“You’re living the dream.”
“I wish I lived your life.”
“I’m jealous! You have such a perfect life”
Life. Perfection. Goals. Dreaming.
This, however, is not a reality- Rather, it’s not my reality.
Last year, I wrote a post about blogging and how it can often be perceived that bloggers, irrespective of what genre or niche they are in (food, lifestyle, fitness, travel or a combination of several) all have a perfect life. From my perspective, this is anything but the truth.
Unless you’re writing a novel-length blog post on a daily basis, the majority of your posts will be a minor snippet of what your life really entails- Sort of like the highlights reel. If you put it into perspective, We also need to take into consideration blogs which solely share recipes, fitness workouts or home decor ideas- They may include some story or memory within their post but more often than not- They know their audience and they are there for the recipe.

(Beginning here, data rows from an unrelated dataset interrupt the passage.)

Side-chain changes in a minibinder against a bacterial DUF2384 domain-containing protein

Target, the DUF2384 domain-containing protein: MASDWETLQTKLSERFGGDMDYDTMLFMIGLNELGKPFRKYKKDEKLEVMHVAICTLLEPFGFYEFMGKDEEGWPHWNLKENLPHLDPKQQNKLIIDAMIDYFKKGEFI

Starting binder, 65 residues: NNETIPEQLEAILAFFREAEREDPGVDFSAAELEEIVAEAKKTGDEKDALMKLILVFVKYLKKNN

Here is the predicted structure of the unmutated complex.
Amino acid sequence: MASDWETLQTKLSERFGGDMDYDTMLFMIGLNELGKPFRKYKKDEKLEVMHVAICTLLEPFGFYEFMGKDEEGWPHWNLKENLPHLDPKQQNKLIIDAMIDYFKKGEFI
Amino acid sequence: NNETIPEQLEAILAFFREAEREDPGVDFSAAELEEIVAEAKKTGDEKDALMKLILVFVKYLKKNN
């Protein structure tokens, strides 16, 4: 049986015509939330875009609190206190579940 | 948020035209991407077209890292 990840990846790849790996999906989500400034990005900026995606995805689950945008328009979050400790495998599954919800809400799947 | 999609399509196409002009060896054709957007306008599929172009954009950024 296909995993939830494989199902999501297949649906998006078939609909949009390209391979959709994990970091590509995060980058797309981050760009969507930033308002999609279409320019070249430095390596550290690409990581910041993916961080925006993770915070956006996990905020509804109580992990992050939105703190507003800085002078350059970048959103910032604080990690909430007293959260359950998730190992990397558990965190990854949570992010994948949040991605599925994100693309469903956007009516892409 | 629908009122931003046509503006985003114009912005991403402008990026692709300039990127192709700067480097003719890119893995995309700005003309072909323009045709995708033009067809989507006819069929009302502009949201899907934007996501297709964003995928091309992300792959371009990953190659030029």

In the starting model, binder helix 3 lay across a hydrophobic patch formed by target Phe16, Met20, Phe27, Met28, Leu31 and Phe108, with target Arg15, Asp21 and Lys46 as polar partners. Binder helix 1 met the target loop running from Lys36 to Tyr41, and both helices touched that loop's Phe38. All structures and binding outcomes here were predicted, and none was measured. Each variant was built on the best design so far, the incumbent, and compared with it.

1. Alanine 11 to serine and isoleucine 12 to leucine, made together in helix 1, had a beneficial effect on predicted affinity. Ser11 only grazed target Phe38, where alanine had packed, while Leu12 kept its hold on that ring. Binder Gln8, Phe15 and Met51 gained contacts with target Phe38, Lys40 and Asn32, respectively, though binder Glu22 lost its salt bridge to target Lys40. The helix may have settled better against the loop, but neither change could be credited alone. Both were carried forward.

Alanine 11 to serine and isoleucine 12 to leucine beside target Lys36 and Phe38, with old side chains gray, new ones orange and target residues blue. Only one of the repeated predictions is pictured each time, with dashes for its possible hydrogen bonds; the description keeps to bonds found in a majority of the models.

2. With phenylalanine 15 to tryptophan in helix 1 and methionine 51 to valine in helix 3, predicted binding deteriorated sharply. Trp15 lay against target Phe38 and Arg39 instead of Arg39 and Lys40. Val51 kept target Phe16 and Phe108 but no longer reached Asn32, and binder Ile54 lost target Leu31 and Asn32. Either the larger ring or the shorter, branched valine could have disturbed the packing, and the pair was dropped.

On TBMW, whilst I’ve shifted to sharing more recipes over random daily content, I still make it a point to include relevant commentary within those posts and also in my weekly catch up posts. While I’m fortunate to be calling this baby my ‘job’, it still takes a ton of hard work, time and commitment.
It absolutely grinds my gears when I get comments or emails from fellow bloggers and readers assuming I have some perfect life outside of blogging, in which my days are spent having tea parties with unicorns and nights out with a taco in my hand.
You don’t hear about parts of my life where a messy divorce is happening between high school friends.
You don’t hear about the parts about coming to terms to getting bashed through a hate crime.
You don’t hear about the family struggles going on and how I daily about the health and wellbeing of my mum.
You don’t hear about waking up sweating almost daily due to panic attacks from last year.
You don’t hear about how I have trouble sleeping worrying that my sister’s going to get taken advantage of again.
You don’t hear about the hours spent trying to call Iran to speak to my grandmother to make sure she’s taking her vitamins, remembering to eat and taking care of herself.
You don’t hear about waking up to a message telling you she’s been hit by a car and hell suddenly sounds appealing.
These are things I’m dealing with on a daily basis. This assumptions and accusations of perfection are not warranted.
If these instances are what you call or consider to be a ‘perfect life’- I don’t want one.